In the listing below, start your output at the line with "16, 4: 039984690019520009290809030396913000" and end it after the line with "1. Q: Trial", copying every line exactly.

++++ EXERCISE DATA

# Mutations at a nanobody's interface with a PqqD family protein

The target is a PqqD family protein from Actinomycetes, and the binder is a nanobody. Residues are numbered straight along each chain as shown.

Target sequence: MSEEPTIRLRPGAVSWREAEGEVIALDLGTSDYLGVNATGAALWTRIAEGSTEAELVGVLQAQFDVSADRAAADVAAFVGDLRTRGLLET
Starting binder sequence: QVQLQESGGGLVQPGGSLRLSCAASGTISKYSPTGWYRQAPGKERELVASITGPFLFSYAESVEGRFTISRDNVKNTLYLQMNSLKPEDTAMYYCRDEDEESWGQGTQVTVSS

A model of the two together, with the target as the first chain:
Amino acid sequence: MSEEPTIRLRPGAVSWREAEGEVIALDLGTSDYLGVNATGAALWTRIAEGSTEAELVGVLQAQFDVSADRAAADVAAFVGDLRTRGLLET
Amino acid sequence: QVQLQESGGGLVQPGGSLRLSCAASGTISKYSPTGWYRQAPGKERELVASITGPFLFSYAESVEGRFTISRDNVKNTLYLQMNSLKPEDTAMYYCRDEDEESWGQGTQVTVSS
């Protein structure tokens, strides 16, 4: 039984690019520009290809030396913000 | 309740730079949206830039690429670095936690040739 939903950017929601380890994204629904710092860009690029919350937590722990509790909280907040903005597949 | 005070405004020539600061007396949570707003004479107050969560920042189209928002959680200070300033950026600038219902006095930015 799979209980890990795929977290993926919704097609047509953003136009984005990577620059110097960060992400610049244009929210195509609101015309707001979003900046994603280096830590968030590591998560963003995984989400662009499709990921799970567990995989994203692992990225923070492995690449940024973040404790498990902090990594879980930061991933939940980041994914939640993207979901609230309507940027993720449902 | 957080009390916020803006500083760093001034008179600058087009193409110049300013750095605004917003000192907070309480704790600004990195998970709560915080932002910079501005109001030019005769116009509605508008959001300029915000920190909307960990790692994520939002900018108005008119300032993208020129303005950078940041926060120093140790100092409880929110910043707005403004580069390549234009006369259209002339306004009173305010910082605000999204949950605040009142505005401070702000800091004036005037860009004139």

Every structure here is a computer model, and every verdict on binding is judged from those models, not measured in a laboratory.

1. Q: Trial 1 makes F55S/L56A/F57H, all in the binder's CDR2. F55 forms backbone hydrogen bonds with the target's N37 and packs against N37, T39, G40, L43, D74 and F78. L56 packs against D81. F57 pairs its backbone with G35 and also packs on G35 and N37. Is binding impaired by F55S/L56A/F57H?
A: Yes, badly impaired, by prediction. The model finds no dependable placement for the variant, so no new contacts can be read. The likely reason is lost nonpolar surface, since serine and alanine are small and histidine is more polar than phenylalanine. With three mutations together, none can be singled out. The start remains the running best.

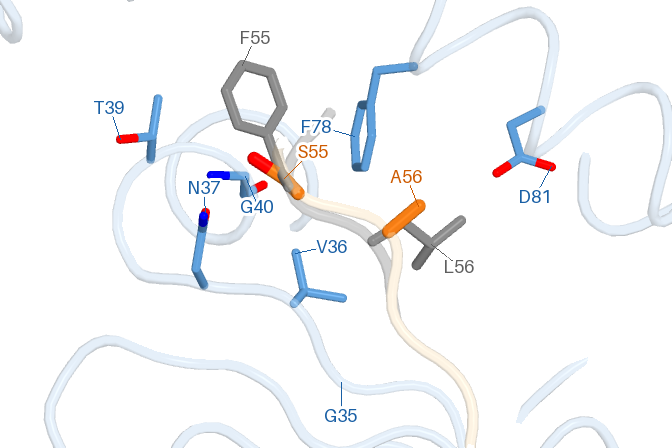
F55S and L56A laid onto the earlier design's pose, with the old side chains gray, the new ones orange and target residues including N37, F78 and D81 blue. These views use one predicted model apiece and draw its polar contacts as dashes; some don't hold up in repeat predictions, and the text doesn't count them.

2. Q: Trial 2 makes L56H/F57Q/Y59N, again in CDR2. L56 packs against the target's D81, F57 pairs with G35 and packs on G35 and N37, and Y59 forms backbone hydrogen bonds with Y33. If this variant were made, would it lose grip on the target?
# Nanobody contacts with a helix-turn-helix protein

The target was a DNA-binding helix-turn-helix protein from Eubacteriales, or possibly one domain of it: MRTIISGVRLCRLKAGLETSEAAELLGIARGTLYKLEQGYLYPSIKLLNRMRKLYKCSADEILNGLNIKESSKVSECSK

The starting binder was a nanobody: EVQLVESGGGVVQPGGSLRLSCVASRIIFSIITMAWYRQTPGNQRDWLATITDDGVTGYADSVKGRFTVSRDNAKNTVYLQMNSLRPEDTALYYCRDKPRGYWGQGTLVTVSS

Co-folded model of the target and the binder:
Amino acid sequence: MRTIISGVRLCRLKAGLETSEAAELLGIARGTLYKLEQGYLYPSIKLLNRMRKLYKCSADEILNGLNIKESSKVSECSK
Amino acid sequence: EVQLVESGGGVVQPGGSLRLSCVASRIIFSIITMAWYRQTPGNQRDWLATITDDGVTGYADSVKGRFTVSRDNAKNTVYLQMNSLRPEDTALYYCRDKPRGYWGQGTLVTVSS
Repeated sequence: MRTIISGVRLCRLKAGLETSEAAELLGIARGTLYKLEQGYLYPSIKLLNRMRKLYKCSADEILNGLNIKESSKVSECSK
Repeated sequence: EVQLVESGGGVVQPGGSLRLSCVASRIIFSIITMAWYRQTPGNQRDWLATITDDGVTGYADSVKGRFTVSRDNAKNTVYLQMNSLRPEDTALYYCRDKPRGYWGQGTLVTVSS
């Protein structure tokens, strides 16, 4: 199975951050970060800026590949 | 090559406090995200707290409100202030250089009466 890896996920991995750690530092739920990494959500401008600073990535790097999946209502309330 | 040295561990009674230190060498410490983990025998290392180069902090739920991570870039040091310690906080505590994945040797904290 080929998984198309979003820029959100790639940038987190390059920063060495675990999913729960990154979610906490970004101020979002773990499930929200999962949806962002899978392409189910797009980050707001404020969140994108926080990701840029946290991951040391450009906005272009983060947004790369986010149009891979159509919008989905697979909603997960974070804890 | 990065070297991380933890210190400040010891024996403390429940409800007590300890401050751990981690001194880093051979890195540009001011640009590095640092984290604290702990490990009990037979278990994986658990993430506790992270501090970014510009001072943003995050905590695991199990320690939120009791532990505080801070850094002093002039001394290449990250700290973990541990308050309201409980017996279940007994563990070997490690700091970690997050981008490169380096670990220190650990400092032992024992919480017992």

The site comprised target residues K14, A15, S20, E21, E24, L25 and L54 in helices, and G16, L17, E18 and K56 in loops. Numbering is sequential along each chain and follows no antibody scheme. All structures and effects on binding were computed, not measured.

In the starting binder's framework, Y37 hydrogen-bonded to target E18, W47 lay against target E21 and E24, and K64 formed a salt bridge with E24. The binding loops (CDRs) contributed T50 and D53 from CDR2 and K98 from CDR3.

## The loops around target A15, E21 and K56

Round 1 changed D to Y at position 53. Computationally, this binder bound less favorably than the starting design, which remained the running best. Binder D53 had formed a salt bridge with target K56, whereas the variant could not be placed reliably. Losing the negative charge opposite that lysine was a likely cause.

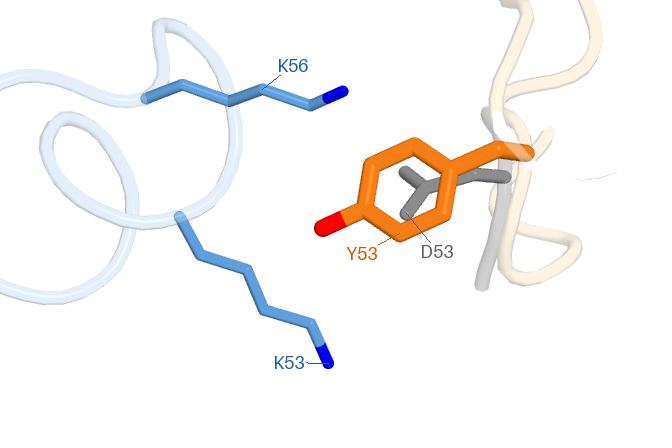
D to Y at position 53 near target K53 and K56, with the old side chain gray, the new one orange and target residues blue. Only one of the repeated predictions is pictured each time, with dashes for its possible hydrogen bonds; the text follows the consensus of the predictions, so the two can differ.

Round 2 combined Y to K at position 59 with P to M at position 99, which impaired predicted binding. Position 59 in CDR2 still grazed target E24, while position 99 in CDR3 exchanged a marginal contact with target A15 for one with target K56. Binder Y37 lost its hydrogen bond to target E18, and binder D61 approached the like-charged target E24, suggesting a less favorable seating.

++++++++

ANSWER BELOW »
């Protein structure tokens, strides 16, 4: 039984690019520009290809030396913000 | 309740730079949206830039690429670095936690040739 939903950017929601380890994204629904710092860009690029919350937590722990509790909280907040903005597949 | 005070405004020539600061007396949570707003004479107050969560920042189209928002959680200070300033950026600038219902006095930015 799979209980890990795929977290993926919704097609047509953003136009984005990577620059110097960060992400610049244009929210195509609101015309707001979003900046994603280096830590968030590591998560963003995984989400662009499709990921799970567990995989994203692992990225923070492995690449940024973040404790498990902090990594879980930061991933939940980041994914939640993207979901609230309507940027993720449902 | 957080009390916020803006500083760093001034008179600058087009193409110049300013750095605004917003000192907070309480704790600004990195998970709560915080932002910079501005109001030019005769116009509605508008959001300029915000920190909307960990790692994520939002900018108005008119300032993208020129303005950078940041926060120093140790100092409880929110910043707005403004580069390549234009006369259209002339306004009173305010910082605000999204949950605040009142505005401070702000800091004036005037860009004139």

Every structure here is a computer model, and every verdict on binding is judged from those models, not measured in a laboratory.

1. Q: Trial 1 makes F55S/L56A/F57H, all in the binder's CDR2. F55 forms backbone hydrogen bonds with the target's N37 and packs against N37, T39, G40, L43, D74 and F78. L56 packs against D81. F57 pairs its backbone with G35 and also packs on G35 and N37. Is binding impaired by F55S/L56A/F57H?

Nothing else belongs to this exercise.